◆ **WORK TO COMPLETE**: Show every line below where "Positions" appears.

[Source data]
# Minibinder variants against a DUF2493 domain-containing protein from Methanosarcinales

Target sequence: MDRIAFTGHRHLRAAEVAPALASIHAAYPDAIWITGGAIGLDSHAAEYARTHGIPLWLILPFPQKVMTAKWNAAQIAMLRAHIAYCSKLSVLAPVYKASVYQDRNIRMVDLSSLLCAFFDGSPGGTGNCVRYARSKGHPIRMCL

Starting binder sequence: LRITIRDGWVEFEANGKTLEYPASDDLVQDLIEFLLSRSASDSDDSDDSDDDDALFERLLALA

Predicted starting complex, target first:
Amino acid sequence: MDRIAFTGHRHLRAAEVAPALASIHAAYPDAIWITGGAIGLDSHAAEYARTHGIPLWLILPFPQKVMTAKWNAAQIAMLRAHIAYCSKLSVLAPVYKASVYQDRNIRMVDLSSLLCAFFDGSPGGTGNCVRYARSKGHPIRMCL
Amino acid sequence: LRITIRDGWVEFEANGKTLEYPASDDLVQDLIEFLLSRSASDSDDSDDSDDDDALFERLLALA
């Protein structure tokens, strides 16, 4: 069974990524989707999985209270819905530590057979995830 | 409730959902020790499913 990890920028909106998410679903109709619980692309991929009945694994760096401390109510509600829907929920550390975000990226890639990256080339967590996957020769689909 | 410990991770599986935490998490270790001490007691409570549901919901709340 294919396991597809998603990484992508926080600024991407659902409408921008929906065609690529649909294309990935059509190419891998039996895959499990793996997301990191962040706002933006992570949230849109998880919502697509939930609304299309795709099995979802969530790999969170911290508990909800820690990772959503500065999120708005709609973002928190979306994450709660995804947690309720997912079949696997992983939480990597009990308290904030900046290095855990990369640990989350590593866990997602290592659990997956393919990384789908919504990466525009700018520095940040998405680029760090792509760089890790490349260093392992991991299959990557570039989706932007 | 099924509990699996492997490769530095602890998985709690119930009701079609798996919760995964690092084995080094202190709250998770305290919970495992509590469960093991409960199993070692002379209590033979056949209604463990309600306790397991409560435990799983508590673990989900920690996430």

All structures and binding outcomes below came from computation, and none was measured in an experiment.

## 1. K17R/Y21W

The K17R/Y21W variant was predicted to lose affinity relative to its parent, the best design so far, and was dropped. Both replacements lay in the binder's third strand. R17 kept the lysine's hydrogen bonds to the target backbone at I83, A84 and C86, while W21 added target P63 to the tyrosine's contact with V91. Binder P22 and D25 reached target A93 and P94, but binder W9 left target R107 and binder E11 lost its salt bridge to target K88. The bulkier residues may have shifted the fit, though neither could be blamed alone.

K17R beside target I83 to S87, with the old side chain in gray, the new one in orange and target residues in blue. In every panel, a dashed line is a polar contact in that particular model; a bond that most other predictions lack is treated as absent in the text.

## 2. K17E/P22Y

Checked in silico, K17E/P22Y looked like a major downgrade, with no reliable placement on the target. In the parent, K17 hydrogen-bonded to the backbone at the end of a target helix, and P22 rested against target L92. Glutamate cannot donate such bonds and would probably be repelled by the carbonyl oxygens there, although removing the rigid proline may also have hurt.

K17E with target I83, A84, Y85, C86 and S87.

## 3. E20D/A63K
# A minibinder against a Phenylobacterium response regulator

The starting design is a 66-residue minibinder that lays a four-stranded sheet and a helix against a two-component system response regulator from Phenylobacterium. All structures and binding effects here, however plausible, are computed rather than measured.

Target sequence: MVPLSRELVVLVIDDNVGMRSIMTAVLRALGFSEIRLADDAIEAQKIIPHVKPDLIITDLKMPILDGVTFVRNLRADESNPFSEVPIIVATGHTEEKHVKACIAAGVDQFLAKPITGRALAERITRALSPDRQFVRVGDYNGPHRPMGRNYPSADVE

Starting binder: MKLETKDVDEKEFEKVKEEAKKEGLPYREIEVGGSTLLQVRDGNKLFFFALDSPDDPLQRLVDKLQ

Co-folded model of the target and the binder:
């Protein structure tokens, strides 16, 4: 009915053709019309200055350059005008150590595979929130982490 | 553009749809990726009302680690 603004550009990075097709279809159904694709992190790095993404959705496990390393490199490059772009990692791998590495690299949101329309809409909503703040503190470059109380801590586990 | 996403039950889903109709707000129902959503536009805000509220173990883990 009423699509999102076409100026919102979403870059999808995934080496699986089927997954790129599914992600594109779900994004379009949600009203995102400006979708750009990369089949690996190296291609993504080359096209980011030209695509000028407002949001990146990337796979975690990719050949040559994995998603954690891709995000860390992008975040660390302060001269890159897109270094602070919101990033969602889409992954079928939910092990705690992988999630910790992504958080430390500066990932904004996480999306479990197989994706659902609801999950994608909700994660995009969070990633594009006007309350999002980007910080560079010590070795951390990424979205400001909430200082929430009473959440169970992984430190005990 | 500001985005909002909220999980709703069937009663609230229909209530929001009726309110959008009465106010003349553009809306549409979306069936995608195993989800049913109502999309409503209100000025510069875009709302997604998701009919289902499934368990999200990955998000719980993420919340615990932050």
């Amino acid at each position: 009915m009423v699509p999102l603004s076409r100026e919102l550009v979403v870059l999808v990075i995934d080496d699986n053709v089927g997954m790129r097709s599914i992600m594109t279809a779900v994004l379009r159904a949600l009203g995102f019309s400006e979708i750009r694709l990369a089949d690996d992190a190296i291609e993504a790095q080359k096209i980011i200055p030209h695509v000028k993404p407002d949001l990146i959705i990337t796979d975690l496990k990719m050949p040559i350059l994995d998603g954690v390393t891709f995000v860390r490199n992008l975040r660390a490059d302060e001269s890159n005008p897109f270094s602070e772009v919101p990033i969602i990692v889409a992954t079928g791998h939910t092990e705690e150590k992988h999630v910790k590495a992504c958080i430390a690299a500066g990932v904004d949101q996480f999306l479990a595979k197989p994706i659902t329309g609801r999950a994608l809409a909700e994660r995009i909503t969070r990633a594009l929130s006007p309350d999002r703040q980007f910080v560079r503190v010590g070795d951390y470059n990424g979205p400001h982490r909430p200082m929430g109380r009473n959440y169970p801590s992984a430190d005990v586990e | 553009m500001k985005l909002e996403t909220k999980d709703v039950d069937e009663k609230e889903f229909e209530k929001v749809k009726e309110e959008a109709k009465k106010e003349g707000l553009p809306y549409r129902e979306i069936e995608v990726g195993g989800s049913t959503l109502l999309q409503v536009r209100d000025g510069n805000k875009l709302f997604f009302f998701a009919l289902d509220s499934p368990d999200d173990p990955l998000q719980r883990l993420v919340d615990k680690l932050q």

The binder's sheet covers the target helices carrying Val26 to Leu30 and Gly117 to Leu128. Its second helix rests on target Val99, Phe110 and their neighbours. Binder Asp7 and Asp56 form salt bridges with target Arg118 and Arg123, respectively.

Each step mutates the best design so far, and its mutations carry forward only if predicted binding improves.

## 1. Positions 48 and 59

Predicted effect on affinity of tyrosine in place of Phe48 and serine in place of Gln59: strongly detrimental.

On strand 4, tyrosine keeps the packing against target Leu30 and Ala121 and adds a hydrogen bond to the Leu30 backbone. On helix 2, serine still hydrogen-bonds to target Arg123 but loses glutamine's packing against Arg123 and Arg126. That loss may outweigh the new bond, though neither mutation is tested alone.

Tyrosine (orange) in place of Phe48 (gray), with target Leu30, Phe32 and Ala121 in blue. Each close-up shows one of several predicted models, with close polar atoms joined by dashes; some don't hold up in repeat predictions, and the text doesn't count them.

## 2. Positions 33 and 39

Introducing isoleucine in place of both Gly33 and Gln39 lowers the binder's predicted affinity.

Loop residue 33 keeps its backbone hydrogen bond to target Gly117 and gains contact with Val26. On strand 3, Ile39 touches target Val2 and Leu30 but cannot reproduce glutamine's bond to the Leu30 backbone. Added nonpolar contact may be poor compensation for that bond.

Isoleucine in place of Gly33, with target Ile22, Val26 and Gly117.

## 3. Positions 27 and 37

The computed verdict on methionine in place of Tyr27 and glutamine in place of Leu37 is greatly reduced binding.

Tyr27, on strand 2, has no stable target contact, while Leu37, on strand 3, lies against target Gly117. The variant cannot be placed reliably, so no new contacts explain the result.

◆ **TASK OUTPUT**:
## 1. Positions 48 and 59
## 2. Positions 33 and 39
## 3. Positions 27 and 37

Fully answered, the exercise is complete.